The energy appetite of the world's data centres could reach around 945 terawatt-hours (TWh) by 2030, according to a new report from the International Energy Agency (IEA). This will be slightly greater than the energy requirement of the entire country of Japan.
Currently, the electricity generation to power data centres is estimated to be around 415 terawatt hours (TWh), which amounts to about 1.5 per cent of the global electricity consumption in 2024. It has grown at 12 per cent per year over the last five years.
The increase is driven by artificial intelligence (AI). “AI is one of the biggest stories in the energy world today — but until now, policymakers and markets lacked the tools to fully understand the wide-ranging impacts,” IEA Executive Director Fatih Birol said in a statement.

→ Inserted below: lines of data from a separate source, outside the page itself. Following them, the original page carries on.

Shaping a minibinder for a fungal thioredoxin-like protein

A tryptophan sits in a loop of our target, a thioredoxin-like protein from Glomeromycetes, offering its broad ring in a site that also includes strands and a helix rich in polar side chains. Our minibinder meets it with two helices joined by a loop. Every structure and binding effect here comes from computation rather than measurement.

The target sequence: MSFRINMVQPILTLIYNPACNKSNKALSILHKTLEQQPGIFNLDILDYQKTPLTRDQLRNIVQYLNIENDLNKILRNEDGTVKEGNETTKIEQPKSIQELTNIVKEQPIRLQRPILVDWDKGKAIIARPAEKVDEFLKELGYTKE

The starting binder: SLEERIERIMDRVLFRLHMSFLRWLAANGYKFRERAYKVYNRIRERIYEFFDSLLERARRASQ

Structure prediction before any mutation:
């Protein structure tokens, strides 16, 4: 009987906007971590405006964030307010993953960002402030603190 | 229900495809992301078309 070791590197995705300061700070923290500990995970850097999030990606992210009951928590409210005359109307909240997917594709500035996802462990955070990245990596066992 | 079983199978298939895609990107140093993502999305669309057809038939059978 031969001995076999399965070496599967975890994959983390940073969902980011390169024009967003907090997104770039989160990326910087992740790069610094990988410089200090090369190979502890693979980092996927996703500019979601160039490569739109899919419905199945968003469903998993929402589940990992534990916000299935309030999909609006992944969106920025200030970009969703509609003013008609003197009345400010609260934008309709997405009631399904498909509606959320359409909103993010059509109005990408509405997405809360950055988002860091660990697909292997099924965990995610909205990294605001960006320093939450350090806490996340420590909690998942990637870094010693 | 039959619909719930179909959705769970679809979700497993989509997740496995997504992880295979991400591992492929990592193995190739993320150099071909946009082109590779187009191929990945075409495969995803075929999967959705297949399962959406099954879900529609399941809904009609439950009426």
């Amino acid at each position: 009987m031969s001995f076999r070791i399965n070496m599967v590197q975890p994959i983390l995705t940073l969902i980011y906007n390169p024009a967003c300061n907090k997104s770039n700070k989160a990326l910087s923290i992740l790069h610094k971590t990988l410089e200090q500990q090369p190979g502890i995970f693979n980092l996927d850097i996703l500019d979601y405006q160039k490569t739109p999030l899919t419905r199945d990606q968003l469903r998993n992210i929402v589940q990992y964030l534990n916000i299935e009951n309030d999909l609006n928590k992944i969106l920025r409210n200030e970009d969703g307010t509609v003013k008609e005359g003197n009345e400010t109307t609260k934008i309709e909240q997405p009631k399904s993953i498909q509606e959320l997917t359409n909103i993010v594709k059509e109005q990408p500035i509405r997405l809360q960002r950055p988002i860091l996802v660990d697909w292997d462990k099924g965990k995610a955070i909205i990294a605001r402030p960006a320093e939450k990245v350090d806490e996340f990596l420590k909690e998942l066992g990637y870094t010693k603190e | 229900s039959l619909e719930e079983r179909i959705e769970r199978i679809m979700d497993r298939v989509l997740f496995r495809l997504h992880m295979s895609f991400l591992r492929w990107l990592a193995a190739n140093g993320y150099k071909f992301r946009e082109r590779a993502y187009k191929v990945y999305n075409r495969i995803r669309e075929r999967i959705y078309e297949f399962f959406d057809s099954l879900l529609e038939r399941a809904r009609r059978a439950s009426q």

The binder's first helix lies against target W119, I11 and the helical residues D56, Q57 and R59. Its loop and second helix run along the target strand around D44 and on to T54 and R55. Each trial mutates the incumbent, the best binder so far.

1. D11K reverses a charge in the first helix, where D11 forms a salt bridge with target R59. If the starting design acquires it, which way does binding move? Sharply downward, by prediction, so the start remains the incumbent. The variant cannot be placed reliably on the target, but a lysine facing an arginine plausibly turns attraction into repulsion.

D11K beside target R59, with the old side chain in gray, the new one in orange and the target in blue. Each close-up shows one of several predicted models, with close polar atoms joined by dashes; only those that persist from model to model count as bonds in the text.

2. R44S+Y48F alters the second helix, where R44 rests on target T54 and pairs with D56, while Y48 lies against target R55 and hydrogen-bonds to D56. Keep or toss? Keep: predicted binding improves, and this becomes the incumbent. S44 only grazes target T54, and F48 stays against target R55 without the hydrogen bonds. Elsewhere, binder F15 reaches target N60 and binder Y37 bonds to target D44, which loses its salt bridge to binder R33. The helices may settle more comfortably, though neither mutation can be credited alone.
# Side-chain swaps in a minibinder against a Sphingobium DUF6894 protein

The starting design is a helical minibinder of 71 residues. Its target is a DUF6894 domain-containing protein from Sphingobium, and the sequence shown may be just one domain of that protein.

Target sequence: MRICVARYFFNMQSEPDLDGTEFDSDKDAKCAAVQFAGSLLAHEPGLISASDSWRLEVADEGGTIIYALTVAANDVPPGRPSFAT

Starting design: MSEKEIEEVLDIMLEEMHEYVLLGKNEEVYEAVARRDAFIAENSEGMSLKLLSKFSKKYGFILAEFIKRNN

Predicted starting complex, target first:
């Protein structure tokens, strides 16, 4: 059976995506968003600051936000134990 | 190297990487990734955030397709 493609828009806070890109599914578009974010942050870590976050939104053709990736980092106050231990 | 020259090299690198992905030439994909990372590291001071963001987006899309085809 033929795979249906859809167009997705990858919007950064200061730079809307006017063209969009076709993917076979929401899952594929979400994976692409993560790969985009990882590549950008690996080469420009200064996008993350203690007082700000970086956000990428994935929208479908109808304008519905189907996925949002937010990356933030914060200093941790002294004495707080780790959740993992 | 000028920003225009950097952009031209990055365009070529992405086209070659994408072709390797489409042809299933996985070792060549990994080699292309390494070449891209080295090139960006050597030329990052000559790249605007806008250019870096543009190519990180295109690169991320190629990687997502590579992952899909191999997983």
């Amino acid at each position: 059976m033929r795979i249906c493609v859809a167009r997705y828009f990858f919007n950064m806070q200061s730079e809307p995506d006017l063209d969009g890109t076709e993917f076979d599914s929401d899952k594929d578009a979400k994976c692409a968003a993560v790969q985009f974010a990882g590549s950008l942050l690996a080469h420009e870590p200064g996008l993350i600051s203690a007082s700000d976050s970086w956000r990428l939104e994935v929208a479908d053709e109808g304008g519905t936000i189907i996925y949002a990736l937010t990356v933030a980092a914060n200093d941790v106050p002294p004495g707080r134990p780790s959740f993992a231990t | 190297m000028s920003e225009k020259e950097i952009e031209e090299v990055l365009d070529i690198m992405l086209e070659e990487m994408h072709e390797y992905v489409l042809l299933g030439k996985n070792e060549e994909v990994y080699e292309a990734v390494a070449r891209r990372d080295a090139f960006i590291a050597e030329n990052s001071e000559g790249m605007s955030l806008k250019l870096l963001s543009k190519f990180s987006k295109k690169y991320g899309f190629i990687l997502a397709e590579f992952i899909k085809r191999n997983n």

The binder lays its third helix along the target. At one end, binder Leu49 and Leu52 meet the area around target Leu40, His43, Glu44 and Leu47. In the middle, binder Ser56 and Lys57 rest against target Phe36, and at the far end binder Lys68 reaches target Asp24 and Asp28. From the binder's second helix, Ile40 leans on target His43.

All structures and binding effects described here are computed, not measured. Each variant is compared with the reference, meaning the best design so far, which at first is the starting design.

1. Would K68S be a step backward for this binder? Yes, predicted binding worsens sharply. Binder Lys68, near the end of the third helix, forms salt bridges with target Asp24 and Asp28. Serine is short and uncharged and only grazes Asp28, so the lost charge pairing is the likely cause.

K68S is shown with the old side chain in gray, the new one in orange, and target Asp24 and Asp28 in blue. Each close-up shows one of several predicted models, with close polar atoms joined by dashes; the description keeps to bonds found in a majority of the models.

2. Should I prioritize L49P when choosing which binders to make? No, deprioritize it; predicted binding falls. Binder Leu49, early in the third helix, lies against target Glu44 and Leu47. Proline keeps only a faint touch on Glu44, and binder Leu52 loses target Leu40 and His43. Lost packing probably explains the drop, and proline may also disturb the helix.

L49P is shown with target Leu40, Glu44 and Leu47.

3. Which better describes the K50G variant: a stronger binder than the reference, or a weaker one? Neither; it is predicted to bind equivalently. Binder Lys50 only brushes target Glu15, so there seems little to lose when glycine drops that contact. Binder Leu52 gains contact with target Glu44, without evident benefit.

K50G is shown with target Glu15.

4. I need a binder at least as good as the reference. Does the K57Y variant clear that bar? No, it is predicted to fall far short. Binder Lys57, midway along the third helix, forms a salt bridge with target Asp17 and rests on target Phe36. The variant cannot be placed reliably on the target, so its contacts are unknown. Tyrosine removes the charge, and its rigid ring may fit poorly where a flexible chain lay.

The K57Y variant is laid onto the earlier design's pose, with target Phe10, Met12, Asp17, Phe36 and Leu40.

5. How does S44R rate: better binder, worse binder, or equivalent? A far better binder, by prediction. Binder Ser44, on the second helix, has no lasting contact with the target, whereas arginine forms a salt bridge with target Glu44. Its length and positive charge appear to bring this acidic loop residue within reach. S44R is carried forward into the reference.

Birol added that the global electricity demand from data centres is set to more than double over the next five years, concentrated in some countries. For instance, data centres in the United States could account for almost half of the growth in electricity demand.
Data centres provide infrastructure for training and deploying AI models. These facilities house servers (computers that process and store data and account for 60 per cent of the energy demand), storage systems (devices for centralised storage and backup, account for around 5 per cent of electricity consumption), networking equipment (consists of switches to connect devices, routers to direct traffic, which also make up 5 per cent) and associated components like equipment needed to regulate temperature and humidity to keep IT equipment running at optimal conditions. The electricity consumption ranges from 7-30 per cent, depending on the efficiency levels.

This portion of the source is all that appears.